### Study material
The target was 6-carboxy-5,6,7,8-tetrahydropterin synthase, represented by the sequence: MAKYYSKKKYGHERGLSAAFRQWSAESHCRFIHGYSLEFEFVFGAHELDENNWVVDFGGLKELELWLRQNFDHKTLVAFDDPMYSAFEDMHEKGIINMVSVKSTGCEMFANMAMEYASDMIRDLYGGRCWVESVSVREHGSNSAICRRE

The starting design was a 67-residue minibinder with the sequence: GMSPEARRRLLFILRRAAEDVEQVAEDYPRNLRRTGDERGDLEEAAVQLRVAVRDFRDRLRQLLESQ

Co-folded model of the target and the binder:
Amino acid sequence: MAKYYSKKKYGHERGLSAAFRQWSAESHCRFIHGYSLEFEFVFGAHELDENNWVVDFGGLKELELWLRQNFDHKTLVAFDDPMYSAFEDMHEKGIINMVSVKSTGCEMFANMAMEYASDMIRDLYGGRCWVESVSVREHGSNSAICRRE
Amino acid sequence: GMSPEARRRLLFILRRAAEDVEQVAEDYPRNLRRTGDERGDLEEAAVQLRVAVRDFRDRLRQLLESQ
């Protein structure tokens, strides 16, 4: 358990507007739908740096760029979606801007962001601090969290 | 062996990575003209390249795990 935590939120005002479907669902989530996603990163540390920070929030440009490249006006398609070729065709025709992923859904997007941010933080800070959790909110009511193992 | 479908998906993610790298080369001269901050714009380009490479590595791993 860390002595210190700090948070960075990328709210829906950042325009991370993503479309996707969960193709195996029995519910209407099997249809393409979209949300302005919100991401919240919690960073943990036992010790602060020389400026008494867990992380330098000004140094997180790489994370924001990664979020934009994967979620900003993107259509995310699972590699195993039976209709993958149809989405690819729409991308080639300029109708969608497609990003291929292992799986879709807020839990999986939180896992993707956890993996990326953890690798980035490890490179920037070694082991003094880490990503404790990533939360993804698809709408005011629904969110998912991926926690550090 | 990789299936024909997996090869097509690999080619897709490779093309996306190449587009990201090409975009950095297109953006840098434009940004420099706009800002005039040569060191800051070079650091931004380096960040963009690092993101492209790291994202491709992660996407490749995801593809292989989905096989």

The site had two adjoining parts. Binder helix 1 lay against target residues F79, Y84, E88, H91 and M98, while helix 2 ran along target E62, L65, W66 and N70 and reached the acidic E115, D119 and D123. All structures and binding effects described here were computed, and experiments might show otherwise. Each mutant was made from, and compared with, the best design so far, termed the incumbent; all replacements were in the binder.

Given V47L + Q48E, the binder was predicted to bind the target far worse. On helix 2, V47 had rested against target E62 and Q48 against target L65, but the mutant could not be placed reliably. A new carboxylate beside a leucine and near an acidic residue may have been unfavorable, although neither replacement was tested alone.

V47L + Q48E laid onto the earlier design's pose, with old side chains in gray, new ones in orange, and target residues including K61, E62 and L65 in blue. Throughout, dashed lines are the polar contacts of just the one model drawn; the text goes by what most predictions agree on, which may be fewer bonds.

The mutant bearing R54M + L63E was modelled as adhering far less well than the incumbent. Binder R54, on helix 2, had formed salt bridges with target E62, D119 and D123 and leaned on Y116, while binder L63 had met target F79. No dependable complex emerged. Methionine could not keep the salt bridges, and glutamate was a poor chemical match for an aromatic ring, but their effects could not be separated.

### What to produce
Repeat the data in full, exactly as supplied.

### Solution to this problem
The target was 6-carboxy-5,6,7,8-tetrahydropterin synthase, represented by the sequence: MAKYYSKKKYGHERGLSAAFRQWSAESHCRFIHGYSLEFEFVFGAHELDENNWVVDFGGLKELELWLRQNFDHKTLVAFDDPMYSAFEDMHEKGIINMVSVKSTGCEMFANMAMEYASDMIRDLYGGRCWVESVSVREHGSNSAICRRE

The starting design was a 67-residue minibinder with the sequence: GMSPEARRRLLFILRRAAEDVEQVAEDYPRNLRRTGDERGDLEEAAVQLRVAVRDFRDRLRQLLESQ

Co-folded model of the target and the binder:
Amino acid sequence: MAKYYSKKKYGHERGLSAAFRQWSAESHCRFIHGYSLEFEFVFGAHELDENNWVVDFGGLKELELWLRQNFDHKTLVAFDDPMYSAFEDMHEKGIINMVSVKSTGCEMFANMAMEYASDMIRDLYGGRCWVESVSVREHGSNSAICRRE
Amino acid sequence: GMSPEARRRLLFILRRAAEDVEQVAEDYPRNLRRTGDERGDLEEAAVQLRVAVRDFRDRLRQLLESQ
């Protein structure tokens, strides 16, 4: 358990507007739908740096760029979606801007962001601090969290 | 062996990575003209390249795990 935590939120005002479907669902989530996603990163540390920070929030440009490249006006398609070729065709025709992923859904997007941010933080800070959790909110009511193992 | 479908998906993610790298080369001269901050714009380009490479590595791993 860390002595210190700090948070960075990328709210829906950042325009991370993503479309996707969960193709195996029995519910209407099997249809393409979209949300302005919100991401919240919690960073943990036992010790602060020389400026008494867990992380330098000004140094997180790489994370924001990664979020934009994967979620900003993107259509995310699972590699195993039976209709993958149809989405690819729409991308080639300029109708969608497609990003291929292992799986879709807020839990999986939180896992993707956890993996990326953890690798980035490890490179920037070694082991003094880490990503404790990533939360993804698809709408005011629904969110998912991926926690550090 | 990789299936024909997996090869097509690999080619897709490779093309996306190449587009990201090409975009950095297109953006840098434009940004420099706009800002005039040569060191800051070079650091931004380096960040963009690092993101492209790291994202491709992660996407490749995801593809292989989905096989």

The site had two adjoining parts. Binder helix 1 lay against target residues F79, Y84, E88, H91 and M98, while helix 2 ran along target E62, L65, W66 and N70 and reached the acidic E115, D119 and D123. All structures and binding effects described here were computed, and experiments might show otherwise. Each mutant was made from, and compared with, the best design so far, termed the incumbent; all replacements were in the binder.

Given V47L + Q48E, the binder was predicted to bind the target far worse. On helix 2, V47 had rested against target E62 and Q48 against target L65, but the mutant could not be placed reliably. A new carboxylate beside a leucine and near an acidic residue may have been unfavorable, although neither replacement was tested alone.

V47L + Q48E laid onto the earlier design's pose, with old side chains in gray, new ones in orange, and target residues including K61, E62 and L65 in blue. Throughout, dashed lines are the polar contacts of just the one model drawn; the text goes by what most predictions agree on, which may be fewer bonds.

The mutant bearing R54M + L63E was modelled as adhering far less well than the incumbent. Binder R54, on helix 2, had formed salt bridges with target E62, D119 and D123 and leaned on Y116, while binder L63 had met target F79. No dependable complex emerged. Methionine could not keep the salt bridges, and glutamate was a poor chemical match for an aromatic ring, but their effects could not be separated.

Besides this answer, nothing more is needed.